Task to complete: Scan the data below for the string "complex". Show every line where it turns up.

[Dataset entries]
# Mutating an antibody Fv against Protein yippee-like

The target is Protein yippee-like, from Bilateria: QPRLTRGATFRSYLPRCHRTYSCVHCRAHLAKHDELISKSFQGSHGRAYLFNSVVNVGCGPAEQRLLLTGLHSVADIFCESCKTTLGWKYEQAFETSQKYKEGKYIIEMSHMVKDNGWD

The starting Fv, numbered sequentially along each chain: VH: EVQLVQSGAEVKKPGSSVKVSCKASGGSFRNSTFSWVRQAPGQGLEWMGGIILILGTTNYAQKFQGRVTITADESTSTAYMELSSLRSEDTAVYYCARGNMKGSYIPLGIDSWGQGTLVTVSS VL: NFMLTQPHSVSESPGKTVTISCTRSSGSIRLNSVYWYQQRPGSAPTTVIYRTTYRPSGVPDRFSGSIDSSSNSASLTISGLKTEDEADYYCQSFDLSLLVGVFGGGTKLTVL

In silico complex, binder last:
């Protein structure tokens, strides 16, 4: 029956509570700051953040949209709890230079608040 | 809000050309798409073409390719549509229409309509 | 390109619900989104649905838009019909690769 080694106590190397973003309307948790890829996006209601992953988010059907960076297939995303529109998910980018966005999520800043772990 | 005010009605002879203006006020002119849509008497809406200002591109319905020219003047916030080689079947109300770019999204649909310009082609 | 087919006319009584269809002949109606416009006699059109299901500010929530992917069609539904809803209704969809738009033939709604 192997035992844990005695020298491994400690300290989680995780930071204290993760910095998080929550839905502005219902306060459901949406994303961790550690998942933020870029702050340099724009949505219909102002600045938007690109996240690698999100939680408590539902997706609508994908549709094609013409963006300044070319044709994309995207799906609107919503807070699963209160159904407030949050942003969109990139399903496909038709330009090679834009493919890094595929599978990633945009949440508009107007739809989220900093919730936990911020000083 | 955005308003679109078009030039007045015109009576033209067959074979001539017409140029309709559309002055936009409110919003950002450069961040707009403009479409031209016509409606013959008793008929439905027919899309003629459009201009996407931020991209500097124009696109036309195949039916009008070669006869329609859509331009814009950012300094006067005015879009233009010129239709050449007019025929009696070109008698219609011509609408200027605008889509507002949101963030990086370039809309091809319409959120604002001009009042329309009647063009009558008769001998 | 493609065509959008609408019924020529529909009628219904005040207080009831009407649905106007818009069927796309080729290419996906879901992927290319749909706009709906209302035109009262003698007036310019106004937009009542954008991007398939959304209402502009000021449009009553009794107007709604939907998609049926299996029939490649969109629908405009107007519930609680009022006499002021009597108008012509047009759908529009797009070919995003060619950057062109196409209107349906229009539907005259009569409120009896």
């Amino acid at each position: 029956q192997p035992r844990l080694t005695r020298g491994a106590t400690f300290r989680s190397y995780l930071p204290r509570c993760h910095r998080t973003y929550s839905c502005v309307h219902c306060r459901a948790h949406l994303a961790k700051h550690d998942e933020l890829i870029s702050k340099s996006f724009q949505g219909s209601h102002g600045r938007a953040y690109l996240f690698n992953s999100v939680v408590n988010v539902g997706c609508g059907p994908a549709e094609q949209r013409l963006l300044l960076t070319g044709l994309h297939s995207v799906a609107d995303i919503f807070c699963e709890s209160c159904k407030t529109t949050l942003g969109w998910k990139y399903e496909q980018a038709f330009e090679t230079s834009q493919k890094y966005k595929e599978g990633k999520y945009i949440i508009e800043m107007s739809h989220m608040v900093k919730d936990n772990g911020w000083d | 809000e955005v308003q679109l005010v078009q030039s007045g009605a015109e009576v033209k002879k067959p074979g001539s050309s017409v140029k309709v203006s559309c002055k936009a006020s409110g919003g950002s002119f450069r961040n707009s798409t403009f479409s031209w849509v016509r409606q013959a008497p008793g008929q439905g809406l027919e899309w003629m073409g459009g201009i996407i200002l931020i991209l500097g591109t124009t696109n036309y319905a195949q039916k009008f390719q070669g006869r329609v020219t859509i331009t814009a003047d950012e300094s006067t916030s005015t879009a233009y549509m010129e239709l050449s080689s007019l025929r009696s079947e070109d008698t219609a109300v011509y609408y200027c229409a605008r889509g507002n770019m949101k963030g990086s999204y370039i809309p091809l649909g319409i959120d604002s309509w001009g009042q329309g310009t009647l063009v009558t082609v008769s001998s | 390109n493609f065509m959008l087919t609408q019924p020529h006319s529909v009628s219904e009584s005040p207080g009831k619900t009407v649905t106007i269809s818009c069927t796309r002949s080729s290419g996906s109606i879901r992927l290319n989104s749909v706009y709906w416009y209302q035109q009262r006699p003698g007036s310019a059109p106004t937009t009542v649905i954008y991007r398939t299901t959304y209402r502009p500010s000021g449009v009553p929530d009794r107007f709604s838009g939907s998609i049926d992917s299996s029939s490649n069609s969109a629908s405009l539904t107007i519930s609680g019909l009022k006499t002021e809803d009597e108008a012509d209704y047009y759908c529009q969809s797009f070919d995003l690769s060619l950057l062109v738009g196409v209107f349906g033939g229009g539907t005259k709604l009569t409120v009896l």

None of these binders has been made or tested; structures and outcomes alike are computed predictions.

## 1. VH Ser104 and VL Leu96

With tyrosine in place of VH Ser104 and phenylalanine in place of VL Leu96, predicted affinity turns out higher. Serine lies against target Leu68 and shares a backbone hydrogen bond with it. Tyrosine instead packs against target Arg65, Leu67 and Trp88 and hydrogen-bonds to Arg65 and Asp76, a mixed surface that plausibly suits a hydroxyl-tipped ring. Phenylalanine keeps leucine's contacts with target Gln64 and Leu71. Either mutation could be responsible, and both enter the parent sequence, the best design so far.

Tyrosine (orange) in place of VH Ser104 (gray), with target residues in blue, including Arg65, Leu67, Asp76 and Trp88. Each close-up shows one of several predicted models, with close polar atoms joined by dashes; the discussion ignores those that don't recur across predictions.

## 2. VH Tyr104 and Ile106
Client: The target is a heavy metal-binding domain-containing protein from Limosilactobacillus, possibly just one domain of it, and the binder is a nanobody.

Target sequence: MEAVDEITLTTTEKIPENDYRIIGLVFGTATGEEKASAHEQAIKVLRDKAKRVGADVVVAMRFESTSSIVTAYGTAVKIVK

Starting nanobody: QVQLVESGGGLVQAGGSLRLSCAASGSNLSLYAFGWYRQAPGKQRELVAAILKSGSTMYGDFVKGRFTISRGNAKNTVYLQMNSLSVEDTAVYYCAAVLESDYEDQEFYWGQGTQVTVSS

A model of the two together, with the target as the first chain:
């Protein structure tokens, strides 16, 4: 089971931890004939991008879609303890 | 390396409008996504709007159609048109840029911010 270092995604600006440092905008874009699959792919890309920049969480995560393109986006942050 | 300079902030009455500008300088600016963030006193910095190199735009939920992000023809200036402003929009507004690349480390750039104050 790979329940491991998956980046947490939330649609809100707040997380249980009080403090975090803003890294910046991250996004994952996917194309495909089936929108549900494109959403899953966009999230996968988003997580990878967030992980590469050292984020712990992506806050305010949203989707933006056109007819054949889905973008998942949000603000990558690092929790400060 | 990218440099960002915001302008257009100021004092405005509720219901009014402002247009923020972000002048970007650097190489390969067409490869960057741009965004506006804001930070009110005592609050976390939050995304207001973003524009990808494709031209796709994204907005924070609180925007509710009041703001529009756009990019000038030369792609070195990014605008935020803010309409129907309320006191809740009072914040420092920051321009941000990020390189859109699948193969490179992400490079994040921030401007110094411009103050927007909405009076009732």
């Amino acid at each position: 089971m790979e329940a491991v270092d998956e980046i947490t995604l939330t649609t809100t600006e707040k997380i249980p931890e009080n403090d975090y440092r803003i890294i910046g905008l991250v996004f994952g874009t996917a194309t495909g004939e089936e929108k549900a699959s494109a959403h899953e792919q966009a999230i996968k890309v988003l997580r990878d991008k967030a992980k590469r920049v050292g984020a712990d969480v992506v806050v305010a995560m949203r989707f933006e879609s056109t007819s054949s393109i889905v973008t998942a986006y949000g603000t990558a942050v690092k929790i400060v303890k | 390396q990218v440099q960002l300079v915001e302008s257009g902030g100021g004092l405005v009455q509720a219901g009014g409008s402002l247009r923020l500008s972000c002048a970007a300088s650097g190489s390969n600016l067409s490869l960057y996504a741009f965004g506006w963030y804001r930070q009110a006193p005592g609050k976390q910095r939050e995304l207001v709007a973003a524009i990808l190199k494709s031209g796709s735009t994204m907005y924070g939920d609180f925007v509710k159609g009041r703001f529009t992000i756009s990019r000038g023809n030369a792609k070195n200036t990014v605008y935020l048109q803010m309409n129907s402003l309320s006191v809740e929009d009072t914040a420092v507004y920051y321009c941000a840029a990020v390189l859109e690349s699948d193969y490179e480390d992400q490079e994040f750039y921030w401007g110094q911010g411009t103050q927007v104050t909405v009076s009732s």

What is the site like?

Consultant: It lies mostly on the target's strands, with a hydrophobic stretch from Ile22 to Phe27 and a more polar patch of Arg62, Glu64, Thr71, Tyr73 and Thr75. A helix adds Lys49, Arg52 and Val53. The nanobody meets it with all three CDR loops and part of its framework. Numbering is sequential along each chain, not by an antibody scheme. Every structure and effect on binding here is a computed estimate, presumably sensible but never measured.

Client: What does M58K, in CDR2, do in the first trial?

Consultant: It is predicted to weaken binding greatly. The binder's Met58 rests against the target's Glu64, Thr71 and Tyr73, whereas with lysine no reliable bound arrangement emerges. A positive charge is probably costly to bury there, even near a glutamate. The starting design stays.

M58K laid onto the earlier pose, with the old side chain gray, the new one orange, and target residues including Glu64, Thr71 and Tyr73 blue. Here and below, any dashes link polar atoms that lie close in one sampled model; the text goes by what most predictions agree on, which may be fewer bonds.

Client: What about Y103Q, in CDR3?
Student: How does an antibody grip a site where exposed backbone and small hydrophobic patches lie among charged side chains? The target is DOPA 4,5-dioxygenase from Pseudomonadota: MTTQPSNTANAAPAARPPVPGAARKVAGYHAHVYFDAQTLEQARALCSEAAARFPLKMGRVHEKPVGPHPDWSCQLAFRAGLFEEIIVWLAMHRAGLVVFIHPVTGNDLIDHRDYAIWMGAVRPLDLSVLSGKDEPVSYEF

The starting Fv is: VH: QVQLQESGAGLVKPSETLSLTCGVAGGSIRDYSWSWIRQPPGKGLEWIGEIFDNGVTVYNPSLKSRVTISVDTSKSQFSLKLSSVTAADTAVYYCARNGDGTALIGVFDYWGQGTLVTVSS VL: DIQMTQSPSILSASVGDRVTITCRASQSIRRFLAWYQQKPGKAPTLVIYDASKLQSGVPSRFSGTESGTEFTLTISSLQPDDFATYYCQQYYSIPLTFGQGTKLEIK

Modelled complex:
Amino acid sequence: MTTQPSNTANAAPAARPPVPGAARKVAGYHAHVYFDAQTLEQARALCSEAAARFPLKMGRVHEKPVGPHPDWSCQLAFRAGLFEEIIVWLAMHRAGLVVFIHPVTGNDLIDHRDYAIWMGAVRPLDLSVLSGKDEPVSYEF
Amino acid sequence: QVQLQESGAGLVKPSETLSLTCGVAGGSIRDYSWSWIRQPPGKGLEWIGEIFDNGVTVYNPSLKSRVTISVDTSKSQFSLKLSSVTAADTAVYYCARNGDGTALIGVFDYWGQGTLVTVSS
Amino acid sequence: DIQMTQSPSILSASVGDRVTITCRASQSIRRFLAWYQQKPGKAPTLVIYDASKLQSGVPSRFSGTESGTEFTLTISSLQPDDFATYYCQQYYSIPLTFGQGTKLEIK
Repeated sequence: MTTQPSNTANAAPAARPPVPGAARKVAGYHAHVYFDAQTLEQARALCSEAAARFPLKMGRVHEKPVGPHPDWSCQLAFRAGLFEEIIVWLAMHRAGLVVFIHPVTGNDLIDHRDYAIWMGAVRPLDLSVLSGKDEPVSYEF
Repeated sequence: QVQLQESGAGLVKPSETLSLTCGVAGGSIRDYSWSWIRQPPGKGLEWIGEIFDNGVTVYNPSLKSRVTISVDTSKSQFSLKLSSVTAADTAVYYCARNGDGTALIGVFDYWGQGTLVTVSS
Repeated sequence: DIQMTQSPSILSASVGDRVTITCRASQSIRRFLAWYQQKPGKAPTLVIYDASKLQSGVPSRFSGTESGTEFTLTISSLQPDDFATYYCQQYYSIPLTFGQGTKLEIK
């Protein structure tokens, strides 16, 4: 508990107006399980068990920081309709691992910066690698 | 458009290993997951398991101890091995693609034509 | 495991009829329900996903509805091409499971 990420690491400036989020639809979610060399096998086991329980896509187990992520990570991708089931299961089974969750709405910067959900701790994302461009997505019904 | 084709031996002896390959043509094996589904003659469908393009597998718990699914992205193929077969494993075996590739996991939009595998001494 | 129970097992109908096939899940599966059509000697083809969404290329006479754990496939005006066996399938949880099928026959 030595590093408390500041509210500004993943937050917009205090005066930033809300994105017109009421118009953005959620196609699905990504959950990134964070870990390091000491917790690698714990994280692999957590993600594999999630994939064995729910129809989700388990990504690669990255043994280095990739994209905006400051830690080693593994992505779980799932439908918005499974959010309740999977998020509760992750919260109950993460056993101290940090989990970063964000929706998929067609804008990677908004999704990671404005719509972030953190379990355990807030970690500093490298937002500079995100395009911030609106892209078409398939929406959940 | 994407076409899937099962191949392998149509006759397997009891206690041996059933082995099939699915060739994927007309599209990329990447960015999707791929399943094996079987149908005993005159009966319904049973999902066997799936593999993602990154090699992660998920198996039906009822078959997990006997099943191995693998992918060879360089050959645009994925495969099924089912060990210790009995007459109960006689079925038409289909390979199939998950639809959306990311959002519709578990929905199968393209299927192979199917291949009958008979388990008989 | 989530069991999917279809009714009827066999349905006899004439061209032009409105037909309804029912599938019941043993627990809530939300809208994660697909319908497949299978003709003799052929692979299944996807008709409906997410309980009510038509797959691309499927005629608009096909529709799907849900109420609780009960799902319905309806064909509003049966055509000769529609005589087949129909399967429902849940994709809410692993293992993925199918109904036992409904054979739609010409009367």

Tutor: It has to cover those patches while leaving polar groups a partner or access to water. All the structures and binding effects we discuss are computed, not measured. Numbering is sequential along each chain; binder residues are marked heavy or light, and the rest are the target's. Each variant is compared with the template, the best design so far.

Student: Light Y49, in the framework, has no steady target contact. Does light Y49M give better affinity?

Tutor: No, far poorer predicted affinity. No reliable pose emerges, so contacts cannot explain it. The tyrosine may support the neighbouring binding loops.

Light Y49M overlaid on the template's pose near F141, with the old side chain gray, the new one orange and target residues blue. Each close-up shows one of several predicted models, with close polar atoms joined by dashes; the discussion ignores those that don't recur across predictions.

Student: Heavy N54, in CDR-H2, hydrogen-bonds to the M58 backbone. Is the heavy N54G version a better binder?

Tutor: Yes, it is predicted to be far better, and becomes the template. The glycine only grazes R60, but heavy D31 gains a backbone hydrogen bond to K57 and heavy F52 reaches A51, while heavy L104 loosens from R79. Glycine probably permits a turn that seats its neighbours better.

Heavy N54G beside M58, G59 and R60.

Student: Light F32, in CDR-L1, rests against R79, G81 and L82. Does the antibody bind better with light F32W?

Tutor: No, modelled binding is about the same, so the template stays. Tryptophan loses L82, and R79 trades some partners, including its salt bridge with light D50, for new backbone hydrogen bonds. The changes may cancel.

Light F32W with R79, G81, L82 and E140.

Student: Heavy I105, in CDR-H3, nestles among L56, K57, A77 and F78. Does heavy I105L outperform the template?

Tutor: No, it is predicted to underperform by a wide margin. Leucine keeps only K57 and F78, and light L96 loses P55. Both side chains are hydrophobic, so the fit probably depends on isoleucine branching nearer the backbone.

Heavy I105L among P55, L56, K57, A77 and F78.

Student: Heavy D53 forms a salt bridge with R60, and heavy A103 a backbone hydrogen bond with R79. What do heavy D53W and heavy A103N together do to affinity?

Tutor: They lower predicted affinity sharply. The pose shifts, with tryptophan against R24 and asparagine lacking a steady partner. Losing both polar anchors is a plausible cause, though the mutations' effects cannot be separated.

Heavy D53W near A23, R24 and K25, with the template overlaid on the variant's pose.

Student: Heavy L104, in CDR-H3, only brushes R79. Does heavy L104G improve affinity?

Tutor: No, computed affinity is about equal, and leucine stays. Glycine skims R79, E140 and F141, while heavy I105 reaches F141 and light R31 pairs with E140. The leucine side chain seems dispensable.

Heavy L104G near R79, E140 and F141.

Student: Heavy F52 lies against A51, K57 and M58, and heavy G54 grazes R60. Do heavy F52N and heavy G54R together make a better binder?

Exercise solution:
In silico complex, binder last:
Modelled complex:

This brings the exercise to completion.